*WORK ITEM*.
For the word "near", tally the lines of the data that contain it and give the tally alone.

*TASK INPUTS*.
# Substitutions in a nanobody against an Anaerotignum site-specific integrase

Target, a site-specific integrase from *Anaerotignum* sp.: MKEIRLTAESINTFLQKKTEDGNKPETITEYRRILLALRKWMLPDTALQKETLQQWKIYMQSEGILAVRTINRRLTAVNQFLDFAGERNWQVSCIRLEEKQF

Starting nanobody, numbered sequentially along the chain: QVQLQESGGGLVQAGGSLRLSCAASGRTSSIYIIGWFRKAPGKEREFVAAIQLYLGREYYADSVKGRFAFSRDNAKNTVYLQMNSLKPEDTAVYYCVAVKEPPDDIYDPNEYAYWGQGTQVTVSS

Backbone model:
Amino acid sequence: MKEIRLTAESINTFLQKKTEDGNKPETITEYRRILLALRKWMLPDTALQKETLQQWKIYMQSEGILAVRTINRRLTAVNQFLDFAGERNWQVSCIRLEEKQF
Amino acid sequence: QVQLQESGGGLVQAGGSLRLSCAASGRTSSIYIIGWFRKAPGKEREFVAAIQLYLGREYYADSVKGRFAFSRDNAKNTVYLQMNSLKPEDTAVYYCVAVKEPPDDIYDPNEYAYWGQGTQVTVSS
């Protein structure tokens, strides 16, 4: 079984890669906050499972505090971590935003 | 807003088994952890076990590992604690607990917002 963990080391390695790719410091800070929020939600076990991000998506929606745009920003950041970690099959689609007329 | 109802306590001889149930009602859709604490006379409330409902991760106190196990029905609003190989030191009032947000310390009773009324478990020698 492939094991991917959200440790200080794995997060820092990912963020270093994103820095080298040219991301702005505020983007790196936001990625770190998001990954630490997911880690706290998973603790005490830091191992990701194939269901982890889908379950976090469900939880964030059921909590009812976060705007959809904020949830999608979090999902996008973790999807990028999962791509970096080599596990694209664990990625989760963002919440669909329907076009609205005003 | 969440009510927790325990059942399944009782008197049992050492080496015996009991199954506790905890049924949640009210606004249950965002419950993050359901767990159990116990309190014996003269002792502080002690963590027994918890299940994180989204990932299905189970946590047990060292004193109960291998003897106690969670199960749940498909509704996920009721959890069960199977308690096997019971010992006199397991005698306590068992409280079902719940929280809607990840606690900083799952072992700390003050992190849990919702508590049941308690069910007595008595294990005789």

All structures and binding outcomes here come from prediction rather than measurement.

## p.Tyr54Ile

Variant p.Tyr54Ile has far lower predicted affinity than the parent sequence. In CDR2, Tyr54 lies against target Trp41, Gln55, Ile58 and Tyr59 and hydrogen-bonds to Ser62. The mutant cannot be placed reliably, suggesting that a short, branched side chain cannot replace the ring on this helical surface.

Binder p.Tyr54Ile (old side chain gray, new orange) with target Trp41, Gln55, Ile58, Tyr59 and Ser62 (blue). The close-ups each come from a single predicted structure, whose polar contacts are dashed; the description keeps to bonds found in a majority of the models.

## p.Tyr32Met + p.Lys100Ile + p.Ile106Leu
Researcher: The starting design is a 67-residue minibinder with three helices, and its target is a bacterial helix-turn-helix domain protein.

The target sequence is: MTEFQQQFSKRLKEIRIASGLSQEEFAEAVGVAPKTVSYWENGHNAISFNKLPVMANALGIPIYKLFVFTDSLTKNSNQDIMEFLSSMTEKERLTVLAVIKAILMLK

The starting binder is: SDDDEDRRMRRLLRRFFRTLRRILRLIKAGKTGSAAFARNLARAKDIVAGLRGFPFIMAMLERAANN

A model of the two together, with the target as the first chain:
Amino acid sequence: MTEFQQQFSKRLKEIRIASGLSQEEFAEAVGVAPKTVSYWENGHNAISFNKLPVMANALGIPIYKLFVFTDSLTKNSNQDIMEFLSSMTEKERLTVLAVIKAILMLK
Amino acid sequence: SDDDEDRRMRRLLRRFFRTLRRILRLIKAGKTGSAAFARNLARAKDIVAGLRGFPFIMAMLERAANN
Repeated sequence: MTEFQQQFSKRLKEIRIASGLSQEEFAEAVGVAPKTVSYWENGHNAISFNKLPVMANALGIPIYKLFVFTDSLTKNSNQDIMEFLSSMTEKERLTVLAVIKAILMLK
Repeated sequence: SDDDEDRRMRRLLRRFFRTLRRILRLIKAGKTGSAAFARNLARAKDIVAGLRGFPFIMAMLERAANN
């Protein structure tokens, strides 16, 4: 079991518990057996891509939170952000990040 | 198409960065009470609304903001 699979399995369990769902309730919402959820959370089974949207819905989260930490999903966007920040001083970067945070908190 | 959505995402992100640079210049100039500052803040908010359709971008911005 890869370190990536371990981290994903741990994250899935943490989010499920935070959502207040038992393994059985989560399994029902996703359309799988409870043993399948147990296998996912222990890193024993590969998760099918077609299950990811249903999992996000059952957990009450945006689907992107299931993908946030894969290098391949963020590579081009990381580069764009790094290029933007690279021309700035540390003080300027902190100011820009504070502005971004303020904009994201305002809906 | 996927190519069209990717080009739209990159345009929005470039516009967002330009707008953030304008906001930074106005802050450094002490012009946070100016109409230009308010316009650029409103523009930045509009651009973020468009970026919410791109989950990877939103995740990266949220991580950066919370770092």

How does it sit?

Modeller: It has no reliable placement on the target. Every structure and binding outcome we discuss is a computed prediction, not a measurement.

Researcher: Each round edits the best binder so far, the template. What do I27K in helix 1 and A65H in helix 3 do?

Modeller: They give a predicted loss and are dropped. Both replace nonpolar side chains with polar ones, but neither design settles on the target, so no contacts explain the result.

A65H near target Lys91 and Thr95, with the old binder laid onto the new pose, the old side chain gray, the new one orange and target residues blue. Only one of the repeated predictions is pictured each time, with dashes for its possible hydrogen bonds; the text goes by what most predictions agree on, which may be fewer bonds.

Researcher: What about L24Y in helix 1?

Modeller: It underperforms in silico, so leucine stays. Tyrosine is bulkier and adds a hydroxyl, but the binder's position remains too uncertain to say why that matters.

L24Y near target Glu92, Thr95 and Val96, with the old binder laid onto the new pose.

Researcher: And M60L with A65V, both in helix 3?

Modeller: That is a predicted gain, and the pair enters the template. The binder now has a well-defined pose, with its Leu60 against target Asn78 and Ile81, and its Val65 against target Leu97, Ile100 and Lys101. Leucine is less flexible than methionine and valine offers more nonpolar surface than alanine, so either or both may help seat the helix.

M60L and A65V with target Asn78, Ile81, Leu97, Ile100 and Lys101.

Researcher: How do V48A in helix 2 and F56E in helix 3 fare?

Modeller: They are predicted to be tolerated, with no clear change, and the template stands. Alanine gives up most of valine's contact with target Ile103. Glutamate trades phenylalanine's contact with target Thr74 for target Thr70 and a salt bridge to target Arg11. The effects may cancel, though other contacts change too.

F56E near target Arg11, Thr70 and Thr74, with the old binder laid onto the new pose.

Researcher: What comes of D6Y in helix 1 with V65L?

*RESPONSE BELOW*.
3